- Source data:
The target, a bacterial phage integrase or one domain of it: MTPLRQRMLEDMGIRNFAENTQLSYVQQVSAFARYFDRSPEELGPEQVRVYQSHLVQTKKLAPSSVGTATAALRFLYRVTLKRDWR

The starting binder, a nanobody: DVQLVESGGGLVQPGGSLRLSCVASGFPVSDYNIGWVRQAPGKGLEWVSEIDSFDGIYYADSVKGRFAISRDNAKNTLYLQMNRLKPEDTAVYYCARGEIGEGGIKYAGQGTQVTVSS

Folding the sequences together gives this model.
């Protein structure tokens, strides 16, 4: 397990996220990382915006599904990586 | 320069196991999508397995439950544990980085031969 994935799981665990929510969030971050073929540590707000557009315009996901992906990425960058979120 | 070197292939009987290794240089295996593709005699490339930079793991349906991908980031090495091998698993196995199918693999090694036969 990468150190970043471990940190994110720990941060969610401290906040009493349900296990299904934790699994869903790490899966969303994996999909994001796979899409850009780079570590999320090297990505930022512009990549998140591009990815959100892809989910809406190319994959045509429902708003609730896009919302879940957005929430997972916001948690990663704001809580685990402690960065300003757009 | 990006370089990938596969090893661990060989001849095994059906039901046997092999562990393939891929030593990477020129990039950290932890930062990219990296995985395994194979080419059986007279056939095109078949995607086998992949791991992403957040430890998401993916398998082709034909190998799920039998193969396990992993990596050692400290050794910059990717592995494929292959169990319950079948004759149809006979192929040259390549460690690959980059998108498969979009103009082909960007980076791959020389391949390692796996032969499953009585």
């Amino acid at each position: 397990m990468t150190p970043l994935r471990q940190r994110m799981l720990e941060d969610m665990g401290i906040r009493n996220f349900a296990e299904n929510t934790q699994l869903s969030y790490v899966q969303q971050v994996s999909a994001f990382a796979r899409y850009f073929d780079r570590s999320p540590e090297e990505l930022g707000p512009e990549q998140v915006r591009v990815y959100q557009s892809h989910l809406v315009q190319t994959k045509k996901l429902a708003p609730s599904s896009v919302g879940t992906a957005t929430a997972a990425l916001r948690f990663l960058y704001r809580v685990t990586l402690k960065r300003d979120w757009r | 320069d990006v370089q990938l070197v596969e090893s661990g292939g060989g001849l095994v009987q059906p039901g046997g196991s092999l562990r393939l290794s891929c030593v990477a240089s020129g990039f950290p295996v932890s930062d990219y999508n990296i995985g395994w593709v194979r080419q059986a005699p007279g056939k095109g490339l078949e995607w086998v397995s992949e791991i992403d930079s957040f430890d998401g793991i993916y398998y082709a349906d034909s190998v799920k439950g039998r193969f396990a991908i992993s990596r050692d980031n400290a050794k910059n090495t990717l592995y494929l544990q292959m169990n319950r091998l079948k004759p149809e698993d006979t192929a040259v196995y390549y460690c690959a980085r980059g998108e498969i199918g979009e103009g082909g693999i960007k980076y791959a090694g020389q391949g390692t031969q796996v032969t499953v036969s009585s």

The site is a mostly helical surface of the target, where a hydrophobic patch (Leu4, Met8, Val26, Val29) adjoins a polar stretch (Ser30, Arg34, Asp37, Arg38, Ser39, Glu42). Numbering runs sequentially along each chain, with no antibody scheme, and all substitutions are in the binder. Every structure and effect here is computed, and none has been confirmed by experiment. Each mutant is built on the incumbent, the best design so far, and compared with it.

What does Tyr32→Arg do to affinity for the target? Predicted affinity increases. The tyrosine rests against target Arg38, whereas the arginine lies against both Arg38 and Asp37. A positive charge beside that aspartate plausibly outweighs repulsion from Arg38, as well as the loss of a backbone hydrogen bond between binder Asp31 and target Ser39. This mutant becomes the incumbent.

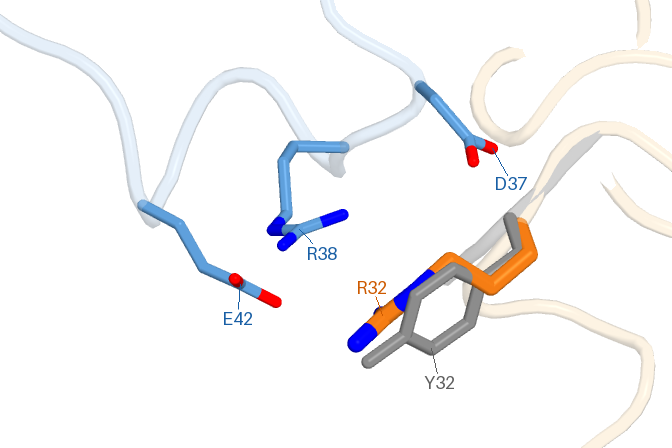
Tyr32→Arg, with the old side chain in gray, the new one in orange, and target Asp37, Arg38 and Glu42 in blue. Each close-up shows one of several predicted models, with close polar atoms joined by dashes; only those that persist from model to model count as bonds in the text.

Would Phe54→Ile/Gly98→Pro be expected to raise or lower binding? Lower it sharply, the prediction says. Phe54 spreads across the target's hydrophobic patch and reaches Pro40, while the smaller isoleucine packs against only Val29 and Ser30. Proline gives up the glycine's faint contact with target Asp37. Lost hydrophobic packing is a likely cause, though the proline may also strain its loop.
* * *
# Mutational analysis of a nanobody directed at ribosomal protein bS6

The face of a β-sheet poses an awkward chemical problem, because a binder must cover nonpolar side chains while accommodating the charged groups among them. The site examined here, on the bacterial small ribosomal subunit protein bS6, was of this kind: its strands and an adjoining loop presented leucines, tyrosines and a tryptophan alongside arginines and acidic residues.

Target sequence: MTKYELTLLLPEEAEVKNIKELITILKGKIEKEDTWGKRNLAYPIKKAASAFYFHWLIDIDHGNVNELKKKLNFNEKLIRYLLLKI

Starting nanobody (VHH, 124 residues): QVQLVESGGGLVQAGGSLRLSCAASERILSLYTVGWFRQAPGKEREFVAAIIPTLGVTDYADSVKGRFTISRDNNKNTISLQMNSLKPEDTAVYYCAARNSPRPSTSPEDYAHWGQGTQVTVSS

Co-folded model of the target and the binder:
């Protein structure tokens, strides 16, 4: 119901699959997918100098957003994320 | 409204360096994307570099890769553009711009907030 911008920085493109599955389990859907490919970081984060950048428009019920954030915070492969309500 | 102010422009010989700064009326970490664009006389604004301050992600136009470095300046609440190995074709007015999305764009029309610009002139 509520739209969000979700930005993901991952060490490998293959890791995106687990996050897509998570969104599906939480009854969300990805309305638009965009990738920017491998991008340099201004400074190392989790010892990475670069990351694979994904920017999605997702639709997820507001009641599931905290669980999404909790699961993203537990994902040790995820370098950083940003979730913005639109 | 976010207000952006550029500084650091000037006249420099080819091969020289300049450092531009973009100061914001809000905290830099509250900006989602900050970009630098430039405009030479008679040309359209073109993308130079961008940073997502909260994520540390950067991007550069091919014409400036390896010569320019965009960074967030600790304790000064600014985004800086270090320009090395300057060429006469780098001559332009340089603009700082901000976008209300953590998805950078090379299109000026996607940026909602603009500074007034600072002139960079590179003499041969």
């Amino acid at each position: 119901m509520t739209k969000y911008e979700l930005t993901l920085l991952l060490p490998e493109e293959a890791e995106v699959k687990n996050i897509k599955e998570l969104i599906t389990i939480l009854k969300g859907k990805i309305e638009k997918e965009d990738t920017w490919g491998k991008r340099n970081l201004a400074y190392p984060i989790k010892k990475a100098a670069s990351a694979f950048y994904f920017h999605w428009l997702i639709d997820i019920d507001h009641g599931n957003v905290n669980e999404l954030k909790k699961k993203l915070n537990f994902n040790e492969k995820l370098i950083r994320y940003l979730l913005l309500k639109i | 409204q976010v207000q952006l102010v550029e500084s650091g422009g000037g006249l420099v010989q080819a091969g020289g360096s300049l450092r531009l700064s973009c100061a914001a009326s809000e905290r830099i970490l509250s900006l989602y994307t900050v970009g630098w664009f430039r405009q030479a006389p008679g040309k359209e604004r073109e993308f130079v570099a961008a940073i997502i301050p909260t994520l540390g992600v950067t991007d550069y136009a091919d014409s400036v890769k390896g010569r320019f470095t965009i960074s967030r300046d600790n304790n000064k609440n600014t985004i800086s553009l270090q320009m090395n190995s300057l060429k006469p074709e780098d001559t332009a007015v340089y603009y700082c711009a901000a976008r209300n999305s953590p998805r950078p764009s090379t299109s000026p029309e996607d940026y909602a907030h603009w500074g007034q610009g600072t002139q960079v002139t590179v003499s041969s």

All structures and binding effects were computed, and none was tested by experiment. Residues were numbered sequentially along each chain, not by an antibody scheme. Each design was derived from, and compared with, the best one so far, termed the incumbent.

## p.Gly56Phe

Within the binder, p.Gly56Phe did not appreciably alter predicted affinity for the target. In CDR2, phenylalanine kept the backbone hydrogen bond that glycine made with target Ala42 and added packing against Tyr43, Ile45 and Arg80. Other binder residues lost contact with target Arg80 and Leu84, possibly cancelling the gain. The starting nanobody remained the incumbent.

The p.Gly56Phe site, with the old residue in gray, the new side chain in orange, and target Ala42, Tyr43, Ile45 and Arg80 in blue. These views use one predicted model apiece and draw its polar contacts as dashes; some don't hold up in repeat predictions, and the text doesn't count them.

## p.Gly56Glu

- YOUR OBJECTIVE:
Your answer must be the lines above from the one containing "Starting nanobody (VHH, 124" to the one containing "Co-folded model of", both included, restated word for word.

- RESPONSE TO THIS TASK:
Starting nanobody (VHH, 124 residues): QVQLVESGGGLVQAGGSLRLSCAASERILSLYTVGWFRQAPGKEREFVAAIIPTLGVTDYADSVKGRFTISRDNNKNTISLQMNSLKPEDTAVYYCAARNSPRPSTSPEDYAHWGQGTQVTVSS

Co-folded model of the target and the binder:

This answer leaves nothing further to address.